◆ **Task objective**: Search the records for the word "target" and report each line that has it.

◆ **Materials provided**:
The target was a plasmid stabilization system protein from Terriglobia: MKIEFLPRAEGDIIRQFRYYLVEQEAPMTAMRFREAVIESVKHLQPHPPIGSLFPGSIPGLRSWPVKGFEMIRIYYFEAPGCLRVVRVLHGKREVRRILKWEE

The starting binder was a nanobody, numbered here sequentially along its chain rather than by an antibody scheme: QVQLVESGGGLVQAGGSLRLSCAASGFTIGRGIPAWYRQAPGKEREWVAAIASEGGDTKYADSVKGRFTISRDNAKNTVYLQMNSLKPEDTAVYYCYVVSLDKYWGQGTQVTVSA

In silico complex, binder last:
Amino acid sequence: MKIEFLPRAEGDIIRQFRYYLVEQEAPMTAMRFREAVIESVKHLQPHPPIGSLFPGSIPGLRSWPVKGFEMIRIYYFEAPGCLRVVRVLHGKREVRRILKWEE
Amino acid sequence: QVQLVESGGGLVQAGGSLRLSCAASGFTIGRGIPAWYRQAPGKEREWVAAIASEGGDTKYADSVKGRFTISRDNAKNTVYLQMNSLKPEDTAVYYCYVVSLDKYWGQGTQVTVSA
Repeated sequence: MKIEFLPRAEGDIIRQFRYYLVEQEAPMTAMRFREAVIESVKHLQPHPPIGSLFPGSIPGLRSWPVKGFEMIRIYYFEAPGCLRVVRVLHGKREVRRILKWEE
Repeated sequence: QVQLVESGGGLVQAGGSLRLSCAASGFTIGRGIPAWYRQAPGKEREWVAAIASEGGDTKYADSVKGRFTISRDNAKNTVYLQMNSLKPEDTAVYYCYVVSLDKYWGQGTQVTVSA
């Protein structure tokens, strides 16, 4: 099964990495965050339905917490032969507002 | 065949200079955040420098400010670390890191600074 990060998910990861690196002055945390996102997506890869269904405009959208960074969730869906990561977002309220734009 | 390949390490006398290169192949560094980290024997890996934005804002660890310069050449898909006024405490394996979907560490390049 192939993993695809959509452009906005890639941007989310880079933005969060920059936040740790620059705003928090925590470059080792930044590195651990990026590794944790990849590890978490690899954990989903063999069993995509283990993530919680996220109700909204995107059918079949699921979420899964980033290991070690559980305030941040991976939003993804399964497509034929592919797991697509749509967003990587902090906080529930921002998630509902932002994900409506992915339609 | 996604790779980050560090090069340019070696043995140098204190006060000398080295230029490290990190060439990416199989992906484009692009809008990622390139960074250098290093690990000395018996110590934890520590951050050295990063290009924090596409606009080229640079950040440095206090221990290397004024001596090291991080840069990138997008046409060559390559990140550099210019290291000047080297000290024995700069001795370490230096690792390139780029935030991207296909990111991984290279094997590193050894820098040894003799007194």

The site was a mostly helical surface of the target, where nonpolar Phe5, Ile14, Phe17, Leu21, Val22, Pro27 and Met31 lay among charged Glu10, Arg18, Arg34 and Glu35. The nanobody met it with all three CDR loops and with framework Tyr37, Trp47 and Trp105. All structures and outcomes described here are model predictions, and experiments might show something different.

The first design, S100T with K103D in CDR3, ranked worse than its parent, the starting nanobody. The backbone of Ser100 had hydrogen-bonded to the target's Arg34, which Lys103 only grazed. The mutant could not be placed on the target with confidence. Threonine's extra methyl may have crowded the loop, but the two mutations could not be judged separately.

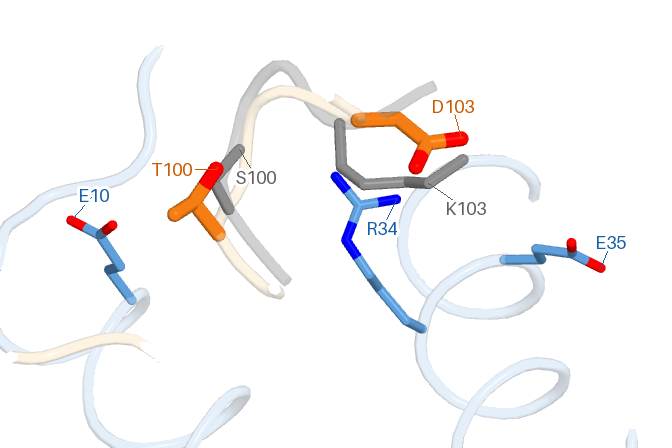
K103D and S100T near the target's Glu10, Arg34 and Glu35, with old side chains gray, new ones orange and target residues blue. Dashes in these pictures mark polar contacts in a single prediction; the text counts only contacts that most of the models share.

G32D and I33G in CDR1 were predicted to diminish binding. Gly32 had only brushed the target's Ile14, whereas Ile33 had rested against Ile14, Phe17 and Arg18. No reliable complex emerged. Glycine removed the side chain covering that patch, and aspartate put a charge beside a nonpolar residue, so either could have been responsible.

◆ **Response area**:
The target was a plasmid stabilization system protein from Terriglobia: MKIEFLPRAEGDIIRQFRYYLVEQEAPMTAMRFREAVIESVKHLQPHPPIGSLFPGSIPGLRSWPVKGFEMIRIYYFEAPGCLRVVRVLHGKREVRRILKWEE
The site was a mostly helical surface of the target, where nonpolar Phe5, Ile14, Phe17, Leu21, Val22, Pro27 and Met31 lay among charged Glu10, Arg18, Arg34 and Glu35. The nanobody met it with all three CDR loops and with framework Tyr37, Trp47 and Trp105. All structures and outcomes described here are model predictions, and experiments might show something different.
The first design, S100T with K103D in CDR3, ranked worse than its parent, the starting nanobody. The backbone of Ser100 had hydrogen-bonded to the target's Arg34, which Lys103 only grazed. The mutant could not be placed on the target with confidence. Threonine's extra methyl may have crowded the loop, but the two mutations could not be judged separately.
K103D and S100T near the target's Glu10, Arg34 and Glu35, with old side chains gray, new ones orange and target residues blue. Dashes in these pictures mark polar contacts in a single prediction; the text counts only contacts that most of the models share.
G32D and I33G in CDR1 were predicted to diminish binding. Gly32 had only brushed the target's Ile14, whereas Ile33 had rested against Ile14, Phe17 and Arg18. No reliable complex emerged. Glycine removed the side chain covering that patch, and aspartate put a charge beside a nonpolar residue, so either could have been responsible.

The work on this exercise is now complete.